Avec des phrases courtes et des mots simples, Grégory Nicolas tisse un texte très sensible et dévoile l’envers du couple. Il creuse les sentiments, et même plus loin que ça, les ressentis. Un regard très réaliste qui questionne, interroge les notions de couple et de famille, l’amour dégringolant, décrit avec beaucoup de justesse le manque d’air, la tentation de tout plaquer, le brin de folie et l’égoïsme suffisant au franchissement de la ligne.
« L’idée de partir ne m’est pas venue d’un coup. Elle s’est imposée à moi, contre moi. Ça a commencé tout doucement, puis ça a grandi. J’avais beau lutter de toutes mes forces, me dire que c’était impossible, que je ne pouvais pas faire ça, il n’y avait rien à faire, je ne pouvais pas résister.

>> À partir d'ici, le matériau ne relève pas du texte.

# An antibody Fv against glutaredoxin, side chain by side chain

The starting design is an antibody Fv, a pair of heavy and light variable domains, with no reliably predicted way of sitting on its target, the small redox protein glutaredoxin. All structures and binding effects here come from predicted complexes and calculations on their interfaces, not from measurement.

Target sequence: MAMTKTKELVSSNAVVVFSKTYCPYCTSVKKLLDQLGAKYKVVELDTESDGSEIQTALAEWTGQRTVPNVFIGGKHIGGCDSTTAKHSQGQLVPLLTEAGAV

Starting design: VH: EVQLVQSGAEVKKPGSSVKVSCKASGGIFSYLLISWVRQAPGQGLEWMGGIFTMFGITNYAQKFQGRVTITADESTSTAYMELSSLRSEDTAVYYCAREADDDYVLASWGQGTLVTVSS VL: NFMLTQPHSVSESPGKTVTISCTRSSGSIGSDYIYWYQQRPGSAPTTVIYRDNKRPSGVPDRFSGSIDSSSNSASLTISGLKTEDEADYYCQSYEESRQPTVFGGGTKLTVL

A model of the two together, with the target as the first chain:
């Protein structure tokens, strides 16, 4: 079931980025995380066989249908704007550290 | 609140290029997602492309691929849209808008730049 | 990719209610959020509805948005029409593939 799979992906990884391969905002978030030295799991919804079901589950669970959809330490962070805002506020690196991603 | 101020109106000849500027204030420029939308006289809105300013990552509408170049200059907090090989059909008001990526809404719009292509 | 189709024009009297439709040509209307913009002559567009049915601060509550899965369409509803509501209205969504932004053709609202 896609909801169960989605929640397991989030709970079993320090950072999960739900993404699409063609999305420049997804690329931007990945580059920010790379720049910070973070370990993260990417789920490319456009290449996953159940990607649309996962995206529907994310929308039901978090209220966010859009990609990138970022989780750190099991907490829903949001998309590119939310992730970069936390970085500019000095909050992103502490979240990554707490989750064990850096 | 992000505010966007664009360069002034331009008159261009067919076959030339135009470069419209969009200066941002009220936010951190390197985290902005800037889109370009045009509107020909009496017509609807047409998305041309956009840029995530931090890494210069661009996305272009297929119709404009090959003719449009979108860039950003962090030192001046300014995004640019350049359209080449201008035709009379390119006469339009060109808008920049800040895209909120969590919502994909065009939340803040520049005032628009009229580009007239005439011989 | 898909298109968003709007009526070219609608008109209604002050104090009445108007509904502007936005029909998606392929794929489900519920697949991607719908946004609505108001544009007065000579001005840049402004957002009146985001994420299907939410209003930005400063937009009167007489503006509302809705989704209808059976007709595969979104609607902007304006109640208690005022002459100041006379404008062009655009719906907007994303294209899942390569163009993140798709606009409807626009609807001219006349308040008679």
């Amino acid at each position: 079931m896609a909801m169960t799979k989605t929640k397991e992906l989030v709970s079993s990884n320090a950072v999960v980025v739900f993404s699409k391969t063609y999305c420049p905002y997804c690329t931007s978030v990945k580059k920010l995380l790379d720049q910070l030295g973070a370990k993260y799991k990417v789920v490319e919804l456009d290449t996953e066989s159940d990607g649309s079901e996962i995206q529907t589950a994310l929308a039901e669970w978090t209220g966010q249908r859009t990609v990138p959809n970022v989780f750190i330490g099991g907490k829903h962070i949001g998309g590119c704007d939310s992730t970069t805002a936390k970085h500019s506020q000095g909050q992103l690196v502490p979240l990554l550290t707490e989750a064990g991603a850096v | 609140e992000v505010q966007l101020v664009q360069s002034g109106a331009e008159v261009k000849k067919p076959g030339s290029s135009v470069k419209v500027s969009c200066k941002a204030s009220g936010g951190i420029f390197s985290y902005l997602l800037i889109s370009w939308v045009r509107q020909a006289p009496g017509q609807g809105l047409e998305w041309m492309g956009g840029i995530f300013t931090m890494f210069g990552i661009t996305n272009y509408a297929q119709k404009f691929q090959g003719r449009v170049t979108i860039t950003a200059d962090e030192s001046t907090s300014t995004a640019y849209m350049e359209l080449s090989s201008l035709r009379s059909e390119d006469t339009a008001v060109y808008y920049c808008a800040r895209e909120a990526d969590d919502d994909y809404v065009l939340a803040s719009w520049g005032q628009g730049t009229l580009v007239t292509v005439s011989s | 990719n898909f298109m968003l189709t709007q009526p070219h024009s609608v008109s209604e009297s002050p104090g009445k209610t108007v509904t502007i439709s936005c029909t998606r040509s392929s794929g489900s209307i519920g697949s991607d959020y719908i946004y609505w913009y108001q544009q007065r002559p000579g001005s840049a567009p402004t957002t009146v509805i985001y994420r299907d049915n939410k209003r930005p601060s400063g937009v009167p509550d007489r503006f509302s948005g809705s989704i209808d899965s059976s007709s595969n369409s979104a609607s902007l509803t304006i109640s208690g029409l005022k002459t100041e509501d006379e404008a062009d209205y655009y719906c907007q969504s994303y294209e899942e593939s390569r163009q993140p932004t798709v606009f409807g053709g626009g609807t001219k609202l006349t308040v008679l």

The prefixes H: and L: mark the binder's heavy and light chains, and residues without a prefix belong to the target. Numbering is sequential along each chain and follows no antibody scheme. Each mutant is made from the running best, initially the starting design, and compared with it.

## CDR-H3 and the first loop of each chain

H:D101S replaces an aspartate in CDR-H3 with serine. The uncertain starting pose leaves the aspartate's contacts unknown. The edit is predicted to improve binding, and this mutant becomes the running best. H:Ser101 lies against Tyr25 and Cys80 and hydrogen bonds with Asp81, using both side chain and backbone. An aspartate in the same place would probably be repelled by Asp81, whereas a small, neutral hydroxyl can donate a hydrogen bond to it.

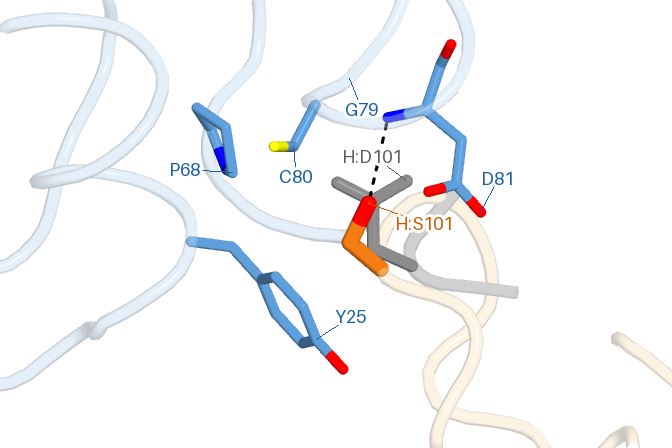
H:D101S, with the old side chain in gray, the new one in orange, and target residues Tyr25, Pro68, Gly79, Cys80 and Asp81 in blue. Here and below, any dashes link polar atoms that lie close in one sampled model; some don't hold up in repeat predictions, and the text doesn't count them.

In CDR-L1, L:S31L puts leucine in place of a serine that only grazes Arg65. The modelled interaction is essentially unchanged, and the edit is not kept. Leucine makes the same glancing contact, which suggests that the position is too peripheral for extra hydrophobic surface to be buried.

J’étais obsédée par l’idée de la fuite. »
L’histoire est évoquée sous plusieurs angles, un peu à la manière d’un roman choral. Eux d’abord avec la voix du narrateur, puis Mathilde prend la parole, et enfin Jérôme. Une même histoire où les éléments s’entrecroisent, s’ajoutent, se retirent, se nourrissent, avec au fil des pages, la clé du drame qui s’inscrit.
Un roman qui chavire par sa justesse. Une histoire simple qui s’épaissit progressivement, subtilement, touchante et étourdissante.
Mathilde est revenue / Grégory Nicolas. Editions Rue des Promenades, 2015
Un grand merci à Rue des promenades pour cette lecture entêtante.
Tout à fait juste, c’est un roman qui s’épaissit progressivement.